### Material for this task

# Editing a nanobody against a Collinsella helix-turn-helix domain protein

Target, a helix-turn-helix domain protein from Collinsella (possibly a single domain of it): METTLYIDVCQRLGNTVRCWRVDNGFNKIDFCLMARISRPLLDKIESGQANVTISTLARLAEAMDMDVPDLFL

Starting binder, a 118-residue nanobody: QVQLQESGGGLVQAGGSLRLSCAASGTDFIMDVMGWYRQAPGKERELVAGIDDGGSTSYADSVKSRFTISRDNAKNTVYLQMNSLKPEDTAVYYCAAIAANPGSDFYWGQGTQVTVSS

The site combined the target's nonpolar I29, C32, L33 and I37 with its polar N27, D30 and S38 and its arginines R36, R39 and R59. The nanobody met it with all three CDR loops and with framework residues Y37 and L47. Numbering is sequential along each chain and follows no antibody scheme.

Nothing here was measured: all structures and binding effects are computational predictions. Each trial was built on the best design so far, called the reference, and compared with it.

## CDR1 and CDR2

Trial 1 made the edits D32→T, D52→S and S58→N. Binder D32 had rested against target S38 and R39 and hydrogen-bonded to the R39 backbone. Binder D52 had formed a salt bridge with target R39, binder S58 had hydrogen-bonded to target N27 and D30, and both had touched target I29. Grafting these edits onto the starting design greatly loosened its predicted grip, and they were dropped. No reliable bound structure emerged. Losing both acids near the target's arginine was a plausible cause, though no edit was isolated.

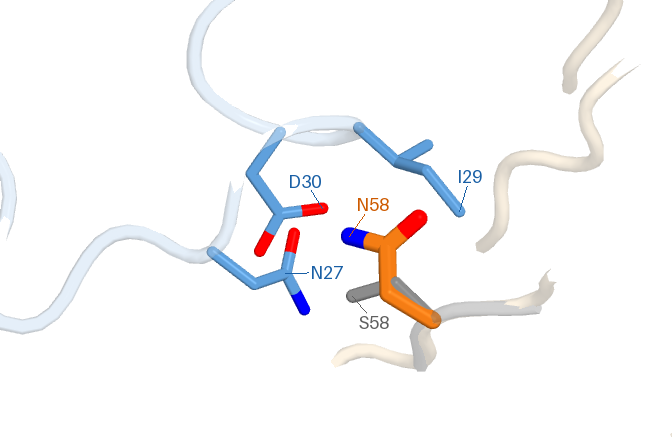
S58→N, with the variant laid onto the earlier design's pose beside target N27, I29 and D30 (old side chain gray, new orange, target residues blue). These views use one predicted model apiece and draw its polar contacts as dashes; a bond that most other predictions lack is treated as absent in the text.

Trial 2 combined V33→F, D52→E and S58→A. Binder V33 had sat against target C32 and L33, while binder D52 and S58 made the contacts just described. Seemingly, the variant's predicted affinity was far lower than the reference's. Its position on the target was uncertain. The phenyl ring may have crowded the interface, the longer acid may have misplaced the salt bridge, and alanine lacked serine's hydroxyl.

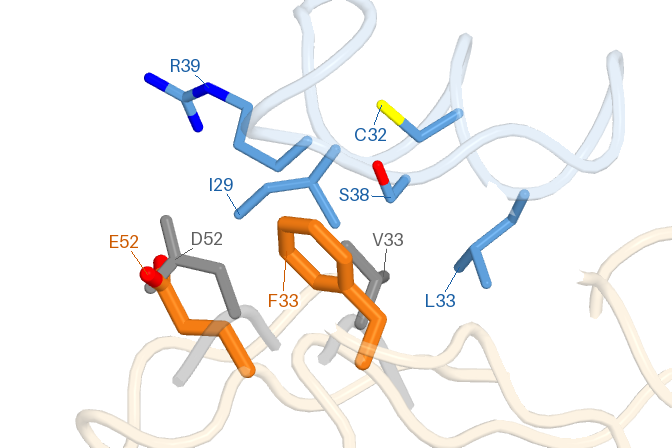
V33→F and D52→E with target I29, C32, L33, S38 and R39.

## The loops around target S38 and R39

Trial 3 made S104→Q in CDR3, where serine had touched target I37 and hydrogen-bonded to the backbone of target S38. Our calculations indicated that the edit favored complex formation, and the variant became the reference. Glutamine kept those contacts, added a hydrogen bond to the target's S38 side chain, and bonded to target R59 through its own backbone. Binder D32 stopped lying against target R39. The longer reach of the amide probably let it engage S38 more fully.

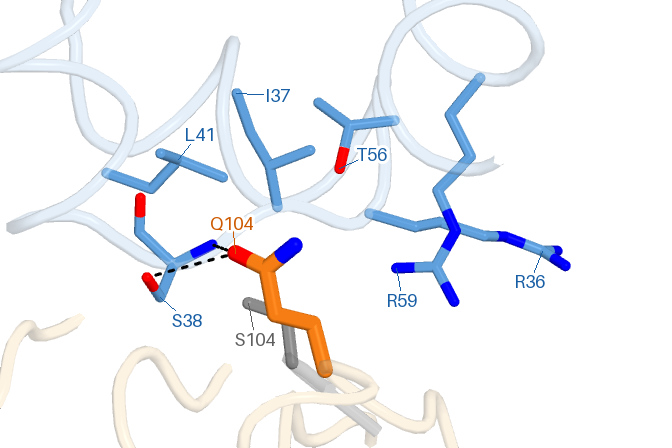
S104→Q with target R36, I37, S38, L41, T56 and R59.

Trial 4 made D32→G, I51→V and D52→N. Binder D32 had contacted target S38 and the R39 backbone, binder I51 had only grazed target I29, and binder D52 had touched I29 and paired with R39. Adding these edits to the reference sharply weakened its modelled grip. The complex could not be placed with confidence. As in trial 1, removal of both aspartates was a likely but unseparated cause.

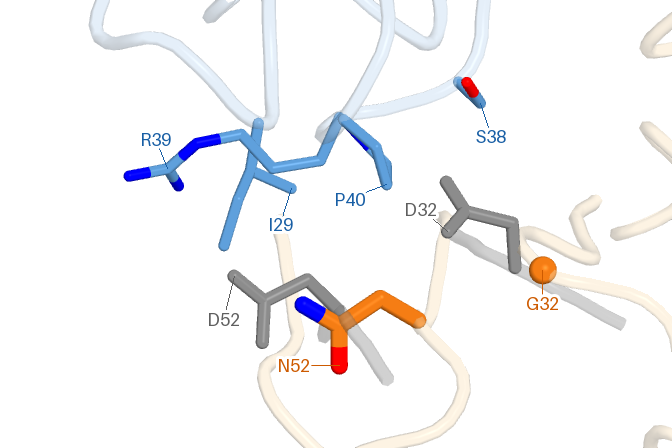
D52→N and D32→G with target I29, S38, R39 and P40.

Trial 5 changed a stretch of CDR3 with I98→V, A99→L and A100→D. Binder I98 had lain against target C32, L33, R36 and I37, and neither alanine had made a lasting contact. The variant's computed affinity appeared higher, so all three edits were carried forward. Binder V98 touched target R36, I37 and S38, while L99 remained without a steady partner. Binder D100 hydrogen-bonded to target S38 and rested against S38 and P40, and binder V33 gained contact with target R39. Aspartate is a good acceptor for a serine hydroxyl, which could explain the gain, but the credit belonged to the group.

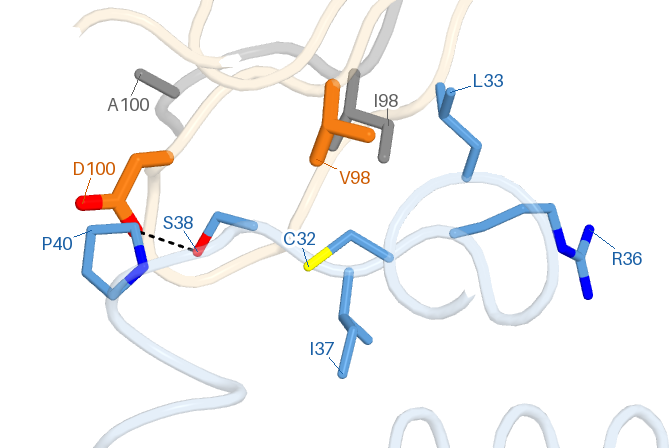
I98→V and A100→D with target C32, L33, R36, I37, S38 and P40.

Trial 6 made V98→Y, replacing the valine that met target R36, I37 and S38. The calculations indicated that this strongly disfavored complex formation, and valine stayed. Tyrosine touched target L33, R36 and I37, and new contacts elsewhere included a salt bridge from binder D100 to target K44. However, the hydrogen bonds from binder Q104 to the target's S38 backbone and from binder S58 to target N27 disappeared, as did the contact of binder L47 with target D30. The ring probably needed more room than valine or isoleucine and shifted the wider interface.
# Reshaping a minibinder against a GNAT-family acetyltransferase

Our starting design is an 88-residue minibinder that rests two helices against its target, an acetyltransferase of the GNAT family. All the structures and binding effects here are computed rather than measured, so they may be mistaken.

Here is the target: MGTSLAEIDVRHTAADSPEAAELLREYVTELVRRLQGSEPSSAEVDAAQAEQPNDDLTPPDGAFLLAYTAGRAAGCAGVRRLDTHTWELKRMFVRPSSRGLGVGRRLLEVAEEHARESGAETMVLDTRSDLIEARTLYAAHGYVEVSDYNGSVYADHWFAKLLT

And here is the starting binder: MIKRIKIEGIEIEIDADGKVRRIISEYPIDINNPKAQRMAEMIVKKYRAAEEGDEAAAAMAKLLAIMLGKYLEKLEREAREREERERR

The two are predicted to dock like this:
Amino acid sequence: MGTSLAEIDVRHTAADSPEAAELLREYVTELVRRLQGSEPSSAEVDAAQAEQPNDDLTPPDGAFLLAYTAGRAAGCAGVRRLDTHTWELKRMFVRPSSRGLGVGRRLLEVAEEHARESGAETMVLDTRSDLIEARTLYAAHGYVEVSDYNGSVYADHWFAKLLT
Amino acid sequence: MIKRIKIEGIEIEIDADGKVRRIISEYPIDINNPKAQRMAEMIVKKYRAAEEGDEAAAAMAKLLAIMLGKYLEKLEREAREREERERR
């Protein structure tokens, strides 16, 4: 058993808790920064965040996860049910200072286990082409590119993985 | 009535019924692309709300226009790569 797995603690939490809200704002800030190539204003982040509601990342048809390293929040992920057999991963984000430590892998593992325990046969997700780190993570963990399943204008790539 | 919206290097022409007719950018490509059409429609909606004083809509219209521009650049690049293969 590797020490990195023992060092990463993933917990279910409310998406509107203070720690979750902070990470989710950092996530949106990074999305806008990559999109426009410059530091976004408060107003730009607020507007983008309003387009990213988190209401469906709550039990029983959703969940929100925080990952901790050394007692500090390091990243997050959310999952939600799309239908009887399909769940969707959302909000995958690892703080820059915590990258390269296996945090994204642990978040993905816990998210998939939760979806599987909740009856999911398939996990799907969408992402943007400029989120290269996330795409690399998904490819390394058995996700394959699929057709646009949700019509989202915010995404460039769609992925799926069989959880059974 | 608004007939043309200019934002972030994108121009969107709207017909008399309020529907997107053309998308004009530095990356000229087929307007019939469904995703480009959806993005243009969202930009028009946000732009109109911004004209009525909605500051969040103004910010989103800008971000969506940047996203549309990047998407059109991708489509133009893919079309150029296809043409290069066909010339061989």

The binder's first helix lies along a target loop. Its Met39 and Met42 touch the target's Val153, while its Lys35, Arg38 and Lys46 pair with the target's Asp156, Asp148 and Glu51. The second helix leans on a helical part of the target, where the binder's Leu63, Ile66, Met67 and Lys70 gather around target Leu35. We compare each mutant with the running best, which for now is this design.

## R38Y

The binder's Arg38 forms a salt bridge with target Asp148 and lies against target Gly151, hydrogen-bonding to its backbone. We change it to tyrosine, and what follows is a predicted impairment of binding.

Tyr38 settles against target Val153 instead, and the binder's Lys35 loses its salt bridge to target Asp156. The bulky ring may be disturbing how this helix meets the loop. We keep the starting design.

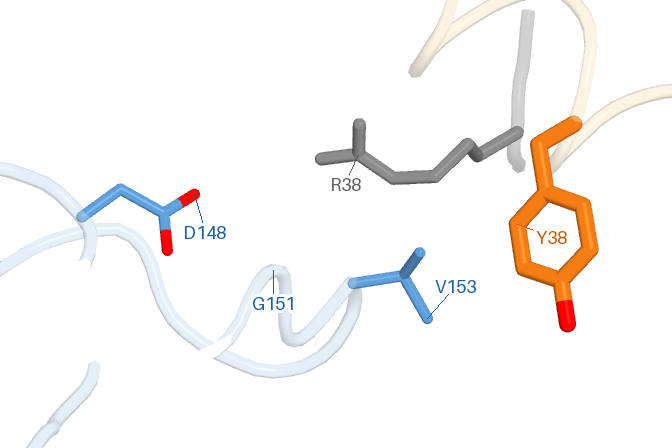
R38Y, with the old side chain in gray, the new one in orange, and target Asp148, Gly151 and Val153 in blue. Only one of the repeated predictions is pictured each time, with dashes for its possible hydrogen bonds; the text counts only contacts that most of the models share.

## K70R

######
### Material for this task

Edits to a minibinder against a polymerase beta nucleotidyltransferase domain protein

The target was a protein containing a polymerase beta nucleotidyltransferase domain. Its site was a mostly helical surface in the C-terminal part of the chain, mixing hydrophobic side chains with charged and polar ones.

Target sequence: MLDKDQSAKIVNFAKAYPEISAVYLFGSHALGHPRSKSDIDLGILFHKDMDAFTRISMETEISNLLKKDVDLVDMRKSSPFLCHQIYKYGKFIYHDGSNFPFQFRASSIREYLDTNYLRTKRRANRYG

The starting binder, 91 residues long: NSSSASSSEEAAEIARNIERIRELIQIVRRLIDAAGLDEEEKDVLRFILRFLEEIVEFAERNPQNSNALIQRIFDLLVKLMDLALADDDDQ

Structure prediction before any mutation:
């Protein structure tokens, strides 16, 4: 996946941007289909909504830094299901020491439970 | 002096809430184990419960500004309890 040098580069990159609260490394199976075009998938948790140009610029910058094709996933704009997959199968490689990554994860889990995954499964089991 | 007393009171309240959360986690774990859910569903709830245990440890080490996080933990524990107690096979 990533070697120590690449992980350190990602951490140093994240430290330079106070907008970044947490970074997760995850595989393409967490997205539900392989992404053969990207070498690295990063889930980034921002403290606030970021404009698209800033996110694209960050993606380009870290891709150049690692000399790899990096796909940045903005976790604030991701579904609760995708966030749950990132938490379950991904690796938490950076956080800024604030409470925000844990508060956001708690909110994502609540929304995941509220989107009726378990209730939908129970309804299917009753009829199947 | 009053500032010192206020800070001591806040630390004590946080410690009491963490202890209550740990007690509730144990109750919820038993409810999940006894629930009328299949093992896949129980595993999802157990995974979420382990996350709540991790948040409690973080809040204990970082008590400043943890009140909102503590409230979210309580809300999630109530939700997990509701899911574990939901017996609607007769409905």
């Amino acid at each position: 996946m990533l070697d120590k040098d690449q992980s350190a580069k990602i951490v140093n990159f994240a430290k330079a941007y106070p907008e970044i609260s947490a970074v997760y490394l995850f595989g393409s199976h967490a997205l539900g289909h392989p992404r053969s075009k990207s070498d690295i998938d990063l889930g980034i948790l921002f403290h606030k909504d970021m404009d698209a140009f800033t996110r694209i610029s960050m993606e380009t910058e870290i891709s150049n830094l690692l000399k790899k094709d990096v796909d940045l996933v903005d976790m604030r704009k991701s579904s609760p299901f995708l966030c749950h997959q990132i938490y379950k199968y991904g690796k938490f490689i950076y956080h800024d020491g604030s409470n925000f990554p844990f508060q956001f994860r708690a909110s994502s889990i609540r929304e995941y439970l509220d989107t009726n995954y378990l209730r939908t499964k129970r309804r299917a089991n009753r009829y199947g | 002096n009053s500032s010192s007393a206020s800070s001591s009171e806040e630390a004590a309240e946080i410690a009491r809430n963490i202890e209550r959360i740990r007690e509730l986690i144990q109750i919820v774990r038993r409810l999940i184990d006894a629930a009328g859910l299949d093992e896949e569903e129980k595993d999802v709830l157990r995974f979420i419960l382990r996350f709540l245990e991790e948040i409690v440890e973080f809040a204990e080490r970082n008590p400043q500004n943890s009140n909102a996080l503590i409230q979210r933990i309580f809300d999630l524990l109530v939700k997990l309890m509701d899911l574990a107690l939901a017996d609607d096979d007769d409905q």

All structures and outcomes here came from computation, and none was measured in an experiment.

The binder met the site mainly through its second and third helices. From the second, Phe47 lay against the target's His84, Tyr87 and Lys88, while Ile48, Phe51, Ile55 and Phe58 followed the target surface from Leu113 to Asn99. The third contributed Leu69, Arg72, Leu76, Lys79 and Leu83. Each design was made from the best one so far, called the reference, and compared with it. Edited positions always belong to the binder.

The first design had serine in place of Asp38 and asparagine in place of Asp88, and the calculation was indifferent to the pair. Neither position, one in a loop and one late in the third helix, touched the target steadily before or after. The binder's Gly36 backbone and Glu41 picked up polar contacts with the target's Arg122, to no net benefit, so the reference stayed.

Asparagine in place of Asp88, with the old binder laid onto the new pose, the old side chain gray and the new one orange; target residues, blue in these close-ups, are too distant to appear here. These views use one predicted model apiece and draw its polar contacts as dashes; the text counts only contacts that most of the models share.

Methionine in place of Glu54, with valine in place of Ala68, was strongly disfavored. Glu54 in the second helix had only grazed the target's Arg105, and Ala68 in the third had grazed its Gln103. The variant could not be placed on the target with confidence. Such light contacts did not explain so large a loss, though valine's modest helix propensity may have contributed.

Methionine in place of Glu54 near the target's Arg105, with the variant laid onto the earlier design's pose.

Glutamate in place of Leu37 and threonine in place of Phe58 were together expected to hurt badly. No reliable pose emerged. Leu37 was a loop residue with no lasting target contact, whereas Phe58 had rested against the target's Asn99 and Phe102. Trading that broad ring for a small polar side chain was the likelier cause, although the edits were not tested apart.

######
### Material for this task

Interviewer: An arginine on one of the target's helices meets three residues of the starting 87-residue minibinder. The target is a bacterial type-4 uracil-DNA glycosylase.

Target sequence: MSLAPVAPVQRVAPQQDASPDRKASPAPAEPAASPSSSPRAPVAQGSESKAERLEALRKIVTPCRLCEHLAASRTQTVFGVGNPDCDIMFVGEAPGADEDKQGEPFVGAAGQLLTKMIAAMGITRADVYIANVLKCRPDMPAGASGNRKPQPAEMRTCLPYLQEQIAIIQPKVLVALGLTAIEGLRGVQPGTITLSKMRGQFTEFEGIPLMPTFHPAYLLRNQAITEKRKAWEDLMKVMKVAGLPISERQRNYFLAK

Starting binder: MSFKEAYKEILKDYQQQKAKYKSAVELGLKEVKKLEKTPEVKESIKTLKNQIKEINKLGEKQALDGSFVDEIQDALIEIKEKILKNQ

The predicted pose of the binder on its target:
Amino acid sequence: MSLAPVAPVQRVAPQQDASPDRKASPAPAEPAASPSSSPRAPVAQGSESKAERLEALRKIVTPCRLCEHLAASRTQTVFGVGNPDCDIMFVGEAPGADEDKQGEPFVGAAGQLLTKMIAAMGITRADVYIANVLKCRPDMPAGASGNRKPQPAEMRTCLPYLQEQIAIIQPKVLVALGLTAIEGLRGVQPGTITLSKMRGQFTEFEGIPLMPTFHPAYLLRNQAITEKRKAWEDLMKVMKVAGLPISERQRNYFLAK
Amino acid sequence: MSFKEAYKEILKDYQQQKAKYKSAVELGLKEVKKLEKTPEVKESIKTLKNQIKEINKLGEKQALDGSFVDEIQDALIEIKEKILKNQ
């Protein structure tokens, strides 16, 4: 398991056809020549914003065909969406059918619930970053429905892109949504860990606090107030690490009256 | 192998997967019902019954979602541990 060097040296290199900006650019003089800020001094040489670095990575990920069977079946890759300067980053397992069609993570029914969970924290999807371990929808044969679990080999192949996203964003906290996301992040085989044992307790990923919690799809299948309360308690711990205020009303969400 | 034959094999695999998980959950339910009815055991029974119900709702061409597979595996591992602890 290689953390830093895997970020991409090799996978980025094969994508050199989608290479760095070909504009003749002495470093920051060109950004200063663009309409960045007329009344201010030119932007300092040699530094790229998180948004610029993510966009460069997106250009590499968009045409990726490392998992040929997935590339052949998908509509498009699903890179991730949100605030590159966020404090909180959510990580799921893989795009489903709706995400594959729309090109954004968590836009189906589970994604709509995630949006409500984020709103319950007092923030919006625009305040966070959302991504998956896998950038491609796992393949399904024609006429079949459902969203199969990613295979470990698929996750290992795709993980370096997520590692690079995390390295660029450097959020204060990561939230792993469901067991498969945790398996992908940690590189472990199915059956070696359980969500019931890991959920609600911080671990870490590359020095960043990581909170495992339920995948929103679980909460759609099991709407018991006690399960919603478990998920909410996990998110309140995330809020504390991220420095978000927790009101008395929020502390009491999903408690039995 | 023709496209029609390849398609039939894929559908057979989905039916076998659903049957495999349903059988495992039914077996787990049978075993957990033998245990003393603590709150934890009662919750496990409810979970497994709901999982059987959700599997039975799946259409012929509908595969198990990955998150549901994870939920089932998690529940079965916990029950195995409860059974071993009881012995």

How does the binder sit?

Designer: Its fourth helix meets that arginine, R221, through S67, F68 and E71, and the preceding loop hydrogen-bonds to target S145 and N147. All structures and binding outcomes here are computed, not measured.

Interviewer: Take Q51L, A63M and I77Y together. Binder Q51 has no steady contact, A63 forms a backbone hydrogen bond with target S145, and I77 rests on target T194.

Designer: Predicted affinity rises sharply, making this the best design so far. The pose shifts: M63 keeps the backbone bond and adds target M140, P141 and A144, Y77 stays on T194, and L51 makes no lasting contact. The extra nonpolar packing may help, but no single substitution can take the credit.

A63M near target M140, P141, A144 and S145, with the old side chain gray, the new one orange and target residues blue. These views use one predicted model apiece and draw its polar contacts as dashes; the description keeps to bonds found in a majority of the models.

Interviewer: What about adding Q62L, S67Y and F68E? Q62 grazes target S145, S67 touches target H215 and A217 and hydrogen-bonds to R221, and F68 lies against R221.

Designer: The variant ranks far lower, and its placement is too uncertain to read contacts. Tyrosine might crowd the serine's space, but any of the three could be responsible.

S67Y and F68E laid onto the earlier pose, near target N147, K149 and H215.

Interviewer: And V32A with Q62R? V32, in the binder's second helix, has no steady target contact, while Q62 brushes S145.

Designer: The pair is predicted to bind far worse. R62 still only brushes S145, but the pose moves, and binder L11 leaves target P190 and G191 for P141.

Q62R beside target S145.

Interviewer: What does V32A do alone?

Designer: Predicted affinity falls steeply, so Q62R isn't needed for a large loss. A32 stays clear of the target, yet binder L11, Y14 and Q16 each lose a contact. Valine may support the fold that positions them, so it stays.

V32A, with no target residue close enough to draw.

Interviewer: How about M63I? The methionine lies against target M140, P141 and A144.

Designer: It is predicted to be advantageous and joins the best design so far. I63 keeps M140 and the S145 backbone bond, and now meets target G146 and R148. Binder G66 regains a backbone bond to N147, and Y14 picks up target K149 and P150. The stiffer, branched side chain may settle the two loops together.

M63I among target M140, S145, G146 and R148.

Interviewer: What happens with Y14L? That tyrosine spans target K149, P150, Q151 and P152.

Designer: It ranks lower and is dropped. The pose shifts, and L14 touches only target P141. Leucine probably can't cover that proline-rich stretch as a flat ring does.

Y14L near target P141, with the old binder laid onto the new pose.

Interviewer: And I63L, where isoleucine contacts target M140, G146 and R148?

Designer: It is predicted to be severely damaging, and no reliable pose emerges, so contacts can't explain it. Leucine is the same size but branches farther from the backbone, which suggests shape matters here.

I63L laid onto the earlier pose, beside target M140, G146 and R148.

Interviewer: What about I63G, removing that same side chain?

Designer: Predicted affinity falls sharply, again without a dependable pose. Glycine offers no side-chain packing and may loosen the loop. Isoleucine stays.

######

Set aside each line above that includes the string "rested" and report it.

Trial 1 made the edits D32→T, D52→S and S58→N. Binder D32 had rested against target S38 and R39 and hydrogen-bonded to the R39 backbone. Binder D52 had formed a salt bridge with target R39, binder S58 had hydrogen-bonded to target N27 and D30, and both had touched target I29. Grafting these edits onto the starting design greatly loosened its predicted grip, and they were dropped. No reliable bound structure emerged. Losing both acids near the target's arginine was a plausible cause, though no edit was isolated.
Trial 5 changed a stretch of CDR3 with I98→V, A99→L and A100→D. Binder I98 had lain against target C32, L33, R36 and I37, and neither alanine had made a lasting contact. The variant's computed affinity appeared higher, so all three edits were carried forward. Binder V98 touched target R36, I37 and S38, while L99 remained without a steady partner. Binder D100 hydrogen-bonded to target S38 and rested against S38 and P40, and binder V33 gained contact with target R39. Aspartate is a good acceptor for a serine hydroxyl, which could explain the gain, but the credit belonged to the group.
Glutamate in place of Leu37 and threonine in place of Phe58 were together expected to hurt badly. No reliable pose emerged. Leu37 was a loop residue with no lasting target contact, whereas Phe58 had rested against the target's Asn99 and Phe102. Trading that broad ring for a small polar side chain was the likelier cause, although the edits were not tested apart.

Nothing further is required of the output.